You practice averaging, imagine that the trend is a monster, and opening a position is a shot at it, for neutralising (closing in the plus) the monster with a smaller number of shots to give the greatest reward. The volume of a position can be thought of as an energy charge that is decreasing, and the more of it retained the better. Trends are independent monsters for training.

 

A level is a price around and within which important events occur (breakout, rebound, etc.).

It is important not only that there are important events around the level, but also the patterns of events themselves (not only what broke the level, but also how exactly it broke... or rebounded).

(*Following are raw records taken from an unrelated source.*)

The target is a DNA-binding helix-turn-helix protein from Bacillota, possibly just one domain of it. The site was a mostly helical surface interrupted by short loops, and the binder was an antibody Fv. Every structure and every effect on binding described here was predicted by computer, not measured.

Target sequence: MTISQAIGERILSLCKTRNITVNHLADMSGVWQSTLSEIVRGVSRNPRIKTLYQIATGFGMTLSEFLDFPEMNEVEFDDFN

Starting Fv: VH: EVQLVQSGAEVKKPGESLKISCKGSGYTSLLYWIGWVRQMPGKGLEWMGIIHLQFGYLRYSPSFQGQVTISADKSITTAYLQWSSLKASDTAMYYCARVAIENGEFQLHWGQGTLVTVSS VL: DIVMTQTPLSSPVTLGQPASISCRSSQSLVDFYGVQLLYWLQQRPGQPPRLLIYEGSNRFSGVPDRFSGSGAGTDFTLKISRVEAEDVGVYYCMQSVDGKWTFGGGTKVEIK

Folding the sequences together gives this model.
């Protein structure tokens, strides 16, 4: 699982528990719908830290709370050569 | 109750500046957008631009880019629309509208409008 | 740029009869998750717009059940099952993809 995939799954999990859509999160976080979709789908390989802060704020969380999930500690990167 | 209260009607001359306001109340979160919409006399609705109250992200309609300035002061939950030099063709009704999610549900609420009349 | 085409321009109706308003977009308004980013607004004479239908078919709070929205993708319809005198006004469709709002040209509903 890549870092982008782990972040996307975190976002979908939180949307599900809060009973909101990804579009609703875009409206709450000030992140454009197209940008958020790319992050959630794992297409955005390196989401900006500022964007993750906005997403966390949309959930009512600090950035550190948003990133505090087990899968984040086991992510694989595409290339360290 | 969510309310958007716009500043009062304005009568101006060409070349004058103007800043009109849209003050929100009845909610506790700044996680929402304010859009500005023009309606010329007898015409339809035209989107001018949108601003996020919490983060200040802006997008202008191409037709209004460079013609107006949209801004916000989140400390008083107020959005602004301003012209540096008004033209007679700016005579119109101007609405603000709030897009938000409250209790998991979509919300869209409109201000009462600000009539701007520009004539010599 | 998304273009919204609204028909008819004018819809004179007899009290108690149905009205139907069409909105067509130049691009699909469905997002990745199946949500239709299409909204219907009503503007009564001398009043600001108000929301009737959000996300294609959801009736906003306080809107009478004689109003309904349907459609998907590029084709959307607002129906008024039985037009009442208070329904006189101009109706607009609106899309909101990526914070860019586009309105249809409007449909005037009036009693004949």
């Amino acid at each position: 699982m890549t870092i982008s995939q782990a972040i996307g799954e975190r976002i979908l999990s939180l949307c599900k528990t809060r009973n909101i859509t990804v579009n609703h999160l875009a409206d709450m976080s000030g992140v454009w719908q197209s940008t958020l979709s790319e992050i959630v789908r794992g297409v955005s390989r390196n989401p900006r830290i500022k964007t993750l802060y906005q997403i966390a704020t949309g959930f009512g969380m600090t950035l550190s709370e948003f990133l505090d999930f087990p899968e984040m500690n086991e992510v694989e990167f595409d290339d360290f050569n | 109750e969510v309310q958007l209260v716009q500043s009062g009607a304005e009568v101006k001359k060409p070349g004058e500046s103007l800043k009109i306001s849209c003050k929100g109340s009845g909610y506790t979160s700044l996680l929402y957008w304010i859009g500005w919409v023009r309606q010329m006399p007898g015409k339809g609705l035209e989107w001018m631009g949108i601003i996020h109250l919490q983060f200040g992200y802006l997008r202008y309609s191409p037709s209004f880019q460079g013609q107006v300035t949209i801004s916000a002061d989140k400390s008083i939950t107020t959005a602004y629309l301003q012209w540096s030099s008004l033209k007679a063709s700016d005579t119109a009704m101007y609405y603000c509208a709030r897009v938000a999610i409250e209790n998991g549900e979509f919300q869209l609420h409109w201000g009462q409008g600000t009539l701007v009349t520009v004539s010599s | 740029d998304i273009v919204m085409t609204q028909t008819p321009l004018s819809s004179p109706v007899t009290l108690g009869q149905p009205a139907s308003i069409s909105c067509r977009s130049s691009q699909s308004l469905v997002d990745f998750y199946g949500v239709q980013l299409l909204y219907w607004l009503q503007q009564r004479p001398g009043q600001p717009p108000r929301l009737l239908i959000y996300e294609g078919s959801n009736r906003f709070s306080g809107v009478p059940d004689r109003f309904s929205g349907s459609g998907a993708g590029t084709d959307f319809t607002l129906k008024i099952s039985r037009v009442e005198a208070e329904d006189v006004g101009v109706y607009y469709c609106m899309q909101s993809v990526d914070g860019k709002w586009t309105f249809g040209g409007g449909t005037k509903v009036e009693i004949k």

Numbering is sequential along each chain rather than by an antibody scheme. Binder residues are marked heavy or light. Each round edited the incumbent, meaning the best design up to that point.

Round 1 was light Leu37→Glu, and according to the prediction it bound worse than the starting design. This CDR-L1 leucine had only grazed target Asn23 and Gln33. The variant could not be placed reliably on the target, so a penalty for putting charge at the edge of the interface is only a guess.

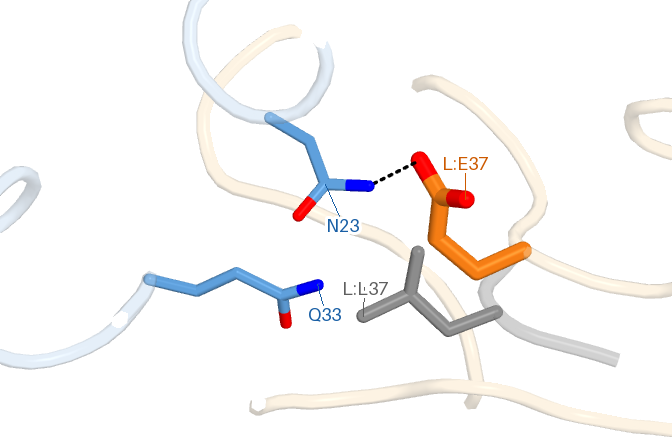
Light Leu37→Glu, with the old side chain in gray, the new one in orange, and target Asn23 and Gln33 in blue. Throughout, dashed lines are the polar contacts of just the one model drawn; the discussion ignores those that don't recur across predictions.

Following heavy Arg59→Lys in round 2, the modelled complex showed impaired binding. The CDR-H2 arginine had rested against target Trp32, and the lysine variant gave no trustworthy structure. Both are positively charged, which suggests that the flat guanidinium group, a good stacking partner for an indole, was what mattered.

An example of description of one of many levels.

The blue circle denotes the place where the rule was triggered, after the circle the data is not available for the algorithm.

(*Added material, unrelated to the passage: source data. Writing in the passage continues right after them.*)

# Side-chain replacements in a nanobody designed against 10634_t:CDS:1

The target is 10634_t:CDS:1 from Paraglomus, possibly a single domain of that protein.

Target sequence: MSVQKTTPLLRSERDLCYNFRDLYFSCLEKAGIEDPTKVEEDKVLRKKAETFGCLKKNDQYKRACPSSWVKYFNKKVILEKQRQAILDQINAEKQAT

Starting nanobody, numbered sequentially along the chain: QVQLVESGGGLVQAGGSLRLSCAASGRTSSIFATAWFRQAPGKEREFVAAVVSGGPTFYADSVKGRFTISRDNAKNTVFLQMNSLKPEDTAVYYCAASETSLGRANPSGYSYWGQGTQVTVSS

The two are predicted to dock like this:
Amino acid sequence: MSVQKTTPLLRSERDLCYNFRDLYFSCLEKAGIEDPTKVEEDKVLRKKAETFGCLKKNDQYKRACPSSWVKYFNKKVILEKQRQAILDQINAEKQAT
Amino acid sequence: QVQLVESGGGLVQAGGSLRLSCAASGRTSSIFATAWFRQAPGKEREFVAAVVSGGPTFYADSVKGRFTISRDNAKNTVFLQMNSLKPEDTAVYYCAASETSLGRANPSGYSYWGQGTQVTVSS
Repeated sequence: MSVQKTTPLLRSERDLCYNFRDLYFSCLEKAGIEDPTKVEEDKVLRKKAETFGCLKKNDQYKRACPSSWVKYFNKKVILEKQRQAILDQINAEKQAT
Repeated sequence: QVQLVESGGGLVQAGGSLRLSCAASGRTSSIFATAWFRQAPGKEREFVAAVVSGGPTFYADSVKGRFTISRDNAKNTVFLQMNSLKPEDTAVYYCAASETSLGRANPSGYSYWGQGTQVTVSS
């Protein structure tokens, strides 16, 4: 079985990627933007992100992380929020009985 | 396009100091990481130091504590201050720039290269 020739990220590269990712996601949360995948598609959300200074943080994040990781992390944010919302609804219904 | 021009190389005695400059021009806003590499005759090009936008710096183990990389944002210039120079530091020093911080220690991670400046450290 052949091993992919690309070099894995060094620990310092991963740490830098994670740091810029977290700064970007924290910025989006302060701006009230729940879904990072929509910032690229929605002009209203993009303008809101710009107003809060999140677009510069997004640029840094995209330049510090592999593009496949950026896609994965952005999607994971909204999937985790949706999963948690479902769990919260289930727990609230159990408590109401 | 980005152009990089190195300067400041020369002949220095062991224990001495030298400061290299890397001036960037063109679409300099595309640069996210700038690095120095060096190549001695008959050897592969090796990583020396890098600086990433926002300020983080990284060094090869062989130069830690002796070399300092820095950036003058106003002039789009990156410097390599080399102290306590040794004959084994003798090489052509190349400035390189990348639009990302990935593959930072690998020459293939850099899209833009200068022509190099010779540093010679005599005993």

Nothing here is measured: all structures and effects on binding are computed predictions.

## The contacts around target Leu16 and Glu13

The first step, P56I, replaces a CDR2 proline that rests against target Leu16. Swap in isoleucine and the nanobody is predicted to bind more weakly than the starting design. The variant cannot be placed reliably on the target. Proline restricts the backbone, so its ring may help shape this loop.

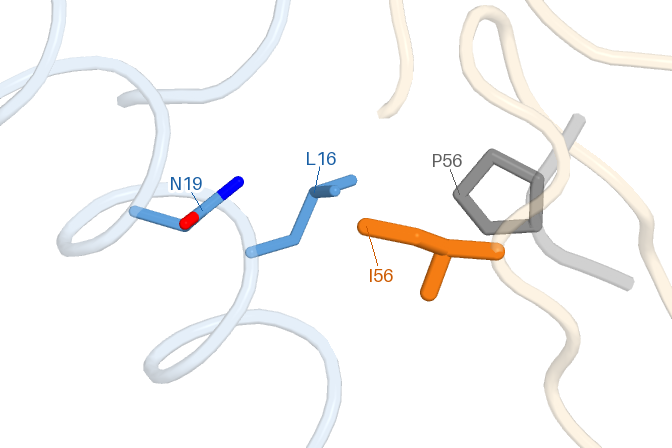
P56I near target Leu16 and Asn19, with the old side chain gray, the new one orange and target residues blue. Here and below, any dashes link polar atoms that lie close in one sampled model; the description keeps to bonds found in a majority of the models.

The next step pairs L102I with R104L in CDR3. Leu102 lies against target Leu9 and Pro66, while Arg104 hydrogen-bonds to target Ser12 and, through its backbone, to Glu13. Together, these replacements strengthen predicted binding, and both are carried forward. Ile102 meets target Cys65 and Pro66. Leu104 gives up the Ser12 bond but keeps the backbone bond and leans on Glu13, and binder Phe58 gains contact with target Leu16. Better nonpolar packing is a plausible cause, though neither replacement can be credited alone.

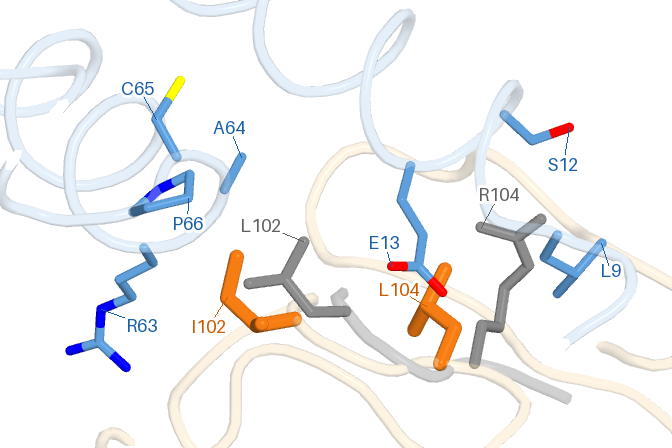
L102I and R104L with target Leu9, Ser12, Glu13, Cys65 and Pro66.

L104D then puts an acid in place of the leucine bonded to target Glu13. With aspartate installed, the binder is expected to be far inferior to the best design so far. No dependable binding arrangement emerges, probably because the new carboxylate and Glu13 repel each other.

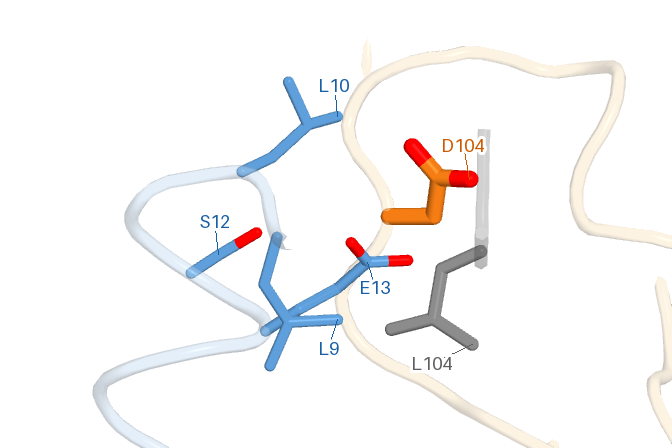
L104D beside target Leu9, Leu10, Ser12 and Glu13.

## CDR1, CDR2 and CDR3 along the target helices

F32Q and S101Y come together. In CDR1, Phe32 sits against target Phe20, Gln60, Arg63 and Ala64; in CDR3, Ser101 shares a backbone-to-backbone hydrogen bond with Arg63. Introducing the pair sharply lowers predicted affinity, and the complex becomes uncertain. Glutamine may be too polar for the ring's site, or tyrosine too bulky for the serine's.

It is all one and the same level which is described by this rule

"<OPEN>_-1&<HIGH>_-1&<LOW>_-1&<CLOSE>_-1|<OPEN>_-1&<HIGH>_1&<LOW>_-1&<CLOSE>_0|<OPEN>_0&<HIGH>_1&<LOW>_0&<CLOSE>_1|<OPEN>_1&<HIGH>_1&<LOW>_0&<CLOSE>_1|<OPEN>_1&<HIGH>_1&<LOW>_1&<CLOSE>_1|<OPEN>_1&<HIGH>_1&<LOW>_-1&<CLOSE>_-1|<OPEN>_-1&<HIGH>_-1&<LOW>_-1&<CLOSE>_-1|<OPEN>_-1&<HIGH>_0&<LOW>_-1&<CLOSE>_-1"


Is there any chance to describe this non-linear event by inputting the last 5 candles????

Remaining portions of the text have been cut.